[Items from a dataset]
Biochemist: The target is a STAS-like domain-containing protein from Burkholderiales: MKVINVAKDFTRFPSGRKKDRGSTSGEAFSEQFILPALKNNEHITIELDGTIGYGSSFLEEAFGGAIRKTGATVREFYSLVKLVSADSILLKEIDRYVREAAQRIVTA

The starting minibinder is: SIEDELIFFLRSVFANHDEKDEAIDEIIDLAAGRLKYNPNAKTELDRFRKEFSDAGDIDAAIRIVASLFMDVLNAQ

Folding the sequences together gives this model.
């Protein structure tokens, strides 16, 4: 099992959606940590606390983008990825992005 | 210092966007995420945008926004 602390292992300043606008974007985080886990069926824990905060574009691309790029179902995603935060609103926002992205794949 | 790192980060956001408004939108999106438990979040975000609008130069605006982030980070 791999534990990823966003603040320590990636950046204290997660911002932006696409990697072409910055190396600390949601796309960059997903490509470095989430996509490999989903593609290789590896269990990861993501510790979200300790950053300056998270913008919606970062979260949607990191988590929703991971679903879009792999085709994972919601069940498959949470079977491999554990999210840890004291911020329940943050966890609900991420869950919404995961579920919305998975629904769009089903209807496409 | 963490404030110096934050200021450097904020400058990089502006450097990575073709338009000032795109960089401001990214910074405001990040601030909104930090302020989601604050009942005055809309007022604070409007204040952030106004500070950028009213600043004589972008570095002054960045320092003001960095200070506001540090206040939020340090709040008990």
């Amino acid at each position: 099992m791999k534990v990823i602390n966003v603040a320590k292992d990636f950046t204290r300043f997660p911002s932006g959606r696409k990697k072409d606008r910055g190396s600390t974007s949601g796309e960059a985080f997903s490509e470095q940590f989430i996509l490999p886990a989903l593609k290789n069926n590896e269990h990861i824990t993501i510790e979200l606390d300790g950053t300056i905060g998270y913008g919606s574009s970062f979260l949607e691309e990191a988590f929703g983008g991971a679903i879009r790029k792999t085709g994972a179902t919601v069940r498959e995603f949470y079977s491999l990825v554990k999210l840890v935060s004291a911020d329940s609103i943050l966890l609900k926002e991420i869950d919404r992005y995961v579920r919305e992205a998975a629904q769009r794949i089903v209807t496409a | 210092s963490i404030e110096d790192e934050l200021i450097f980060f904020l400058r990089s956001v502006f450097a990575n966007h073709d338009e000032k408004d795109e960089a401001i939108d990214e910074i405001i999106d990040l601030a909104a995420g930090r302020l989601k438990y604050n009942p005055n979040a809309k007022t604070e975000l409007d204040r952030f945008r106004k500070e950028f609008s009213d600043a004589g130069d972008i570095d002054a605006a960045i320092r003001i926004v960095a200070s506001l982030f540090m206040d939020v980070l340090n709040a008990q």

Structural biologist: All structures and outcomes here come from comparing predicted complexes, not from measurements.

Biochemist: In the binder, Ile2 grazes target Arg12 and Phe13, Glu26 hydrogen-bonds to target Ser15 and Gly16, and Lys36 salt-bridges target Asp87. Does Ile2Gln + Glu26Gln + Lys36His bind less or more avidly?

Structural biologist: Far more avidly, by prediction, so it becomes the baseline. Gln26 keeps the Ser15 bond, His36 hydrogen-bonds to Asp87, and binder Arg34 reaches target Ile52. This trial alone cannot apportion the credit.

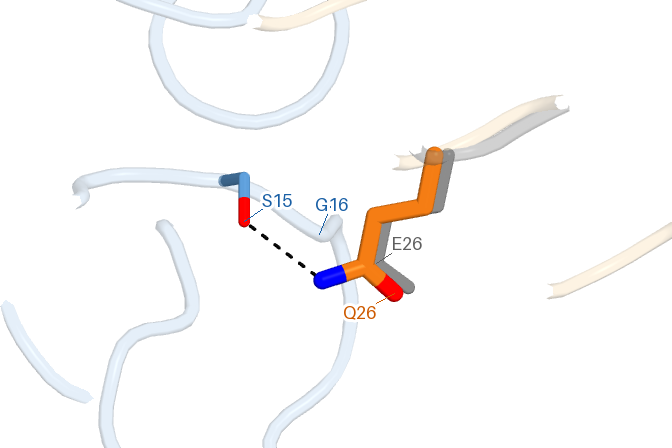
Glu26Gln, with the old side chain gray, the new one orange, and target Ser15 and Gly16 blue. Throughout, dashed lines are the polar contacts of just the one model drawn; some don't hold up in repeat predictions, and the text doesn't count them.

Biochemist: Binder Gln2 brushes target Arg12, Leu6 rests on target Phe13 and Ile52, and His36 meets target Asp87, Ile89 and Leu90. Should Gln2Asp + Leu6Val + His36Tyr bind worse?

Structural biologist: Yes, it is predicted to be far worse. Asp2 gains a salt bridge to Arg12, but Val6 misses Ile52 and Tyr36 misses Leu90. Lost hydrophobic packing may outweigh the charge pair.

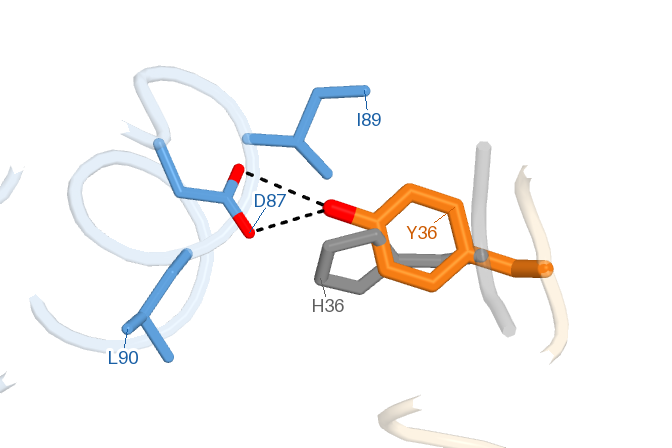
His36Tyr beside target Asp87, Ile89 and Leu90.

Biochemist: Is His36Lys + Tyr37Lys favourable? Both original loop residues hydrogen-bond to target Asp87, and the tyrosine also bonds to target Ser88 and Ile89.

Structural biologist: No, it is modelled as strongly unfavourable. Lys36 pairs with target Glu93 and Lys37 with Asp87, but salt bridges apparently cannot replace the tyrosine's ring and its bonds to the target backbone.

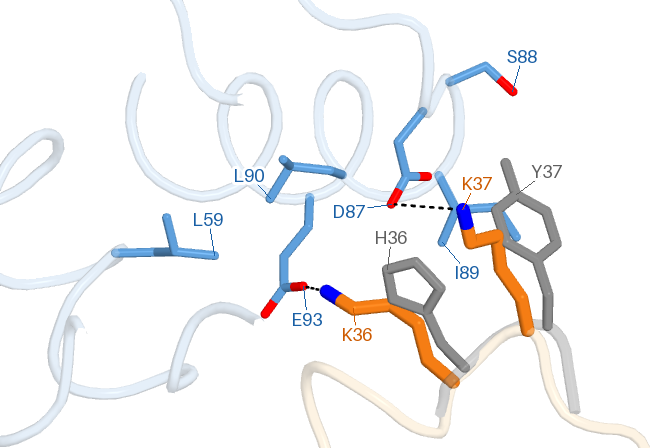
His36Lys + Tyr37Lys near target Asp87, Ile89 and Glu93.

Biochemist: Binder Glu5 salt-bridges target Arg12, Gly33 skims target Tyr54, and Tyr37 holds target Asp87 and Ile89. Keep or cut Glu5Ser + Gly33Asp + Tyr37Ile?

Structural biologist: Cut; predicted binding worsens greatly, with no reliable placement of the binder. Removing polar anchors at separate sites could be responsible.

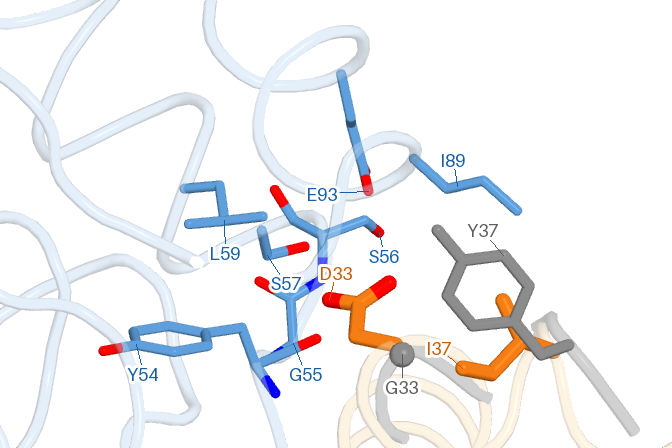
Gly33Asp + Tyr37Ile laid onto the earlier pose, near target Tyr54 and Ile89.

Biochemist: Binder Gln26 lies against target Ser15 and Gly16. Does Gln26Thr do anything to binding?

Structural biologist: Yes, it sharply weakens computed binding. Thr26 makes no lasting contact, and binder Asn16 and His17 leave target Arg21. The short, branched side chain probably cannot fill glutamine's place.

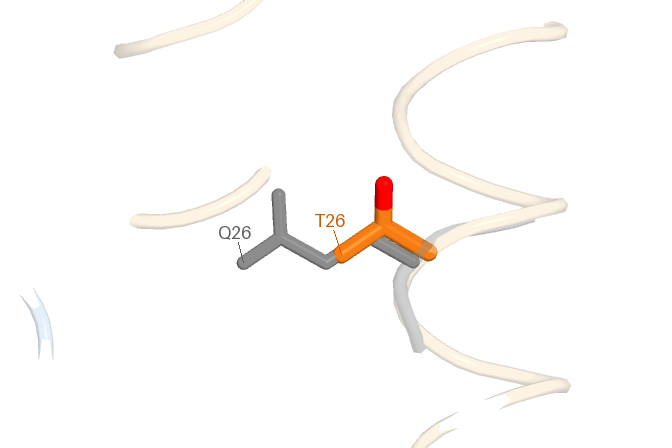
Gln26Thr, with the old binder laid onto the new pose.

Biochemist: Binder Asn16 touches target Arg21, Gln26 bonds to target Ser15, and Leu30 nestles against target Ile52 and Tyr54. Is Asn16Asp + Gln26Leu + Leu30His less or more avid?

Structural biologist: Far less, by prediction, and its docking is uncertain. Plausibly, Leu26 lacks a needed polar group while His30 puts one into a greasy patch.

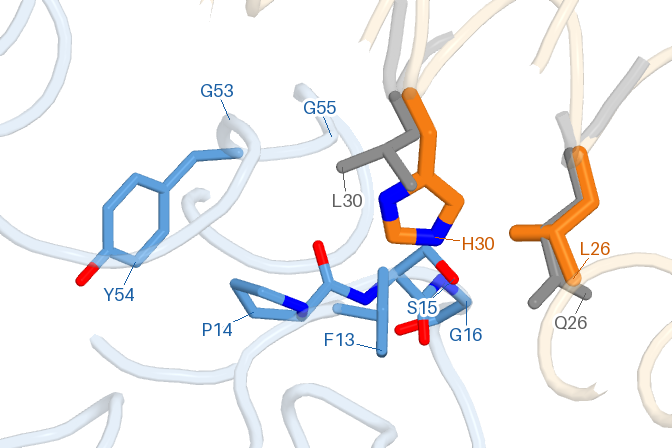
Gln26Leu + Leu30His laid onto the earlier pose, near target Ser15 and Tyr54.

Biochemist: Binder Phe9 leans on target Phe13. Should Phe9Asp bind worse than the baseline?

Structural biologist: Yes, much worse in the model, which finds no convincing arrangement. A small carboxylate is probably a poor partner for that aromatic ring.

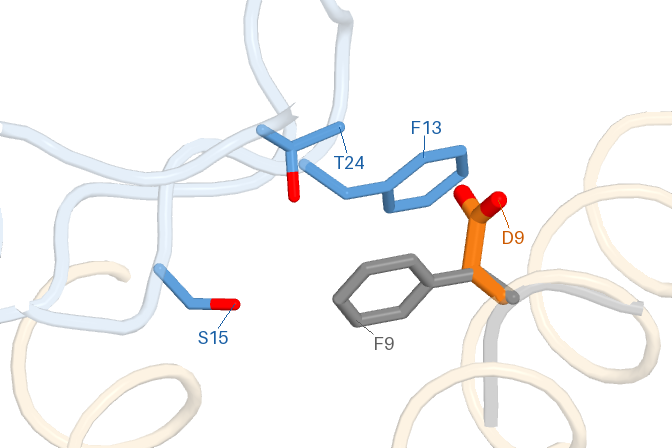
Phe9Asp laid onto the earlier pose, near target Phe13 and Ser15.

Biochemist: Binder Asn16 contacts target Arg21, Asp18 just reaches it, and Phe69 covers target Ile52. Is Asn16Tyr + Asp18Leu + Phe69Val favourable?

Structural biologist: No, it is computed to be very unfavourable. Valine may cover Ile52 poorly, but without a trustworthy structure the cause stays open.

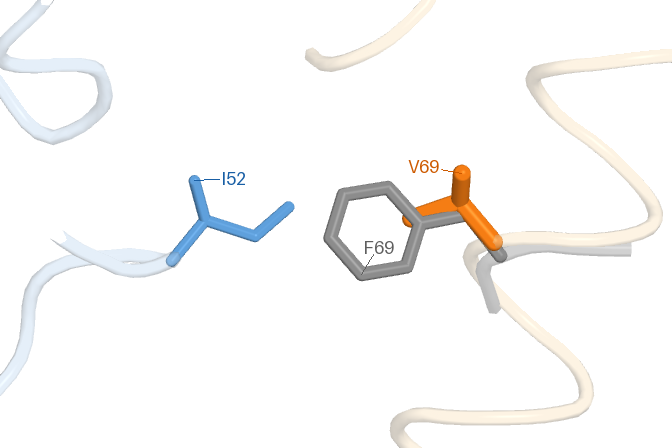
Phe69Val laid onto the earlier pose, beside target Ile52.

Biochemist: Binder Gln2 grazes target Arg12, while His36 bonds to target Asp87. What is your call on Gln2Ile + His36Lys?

*REQUIREMENT:*
Read through the entries above and copy each line that has the string "unfavourable" in it.

*THE COMPLETED TASK:*
Structural biologist: No, it is modelled as strongly unfavourable. Lys36 pairs with target Glu93 and Lys37 with Asp87, but salt bridges apparently cannot replace the tyrosine's ring and its bonds to the target backbone.
Structural biologist: No, it is computed to be very unfavourable. Valine may cover Ile52 poorly, but without a trustworthy structure the cause stays open.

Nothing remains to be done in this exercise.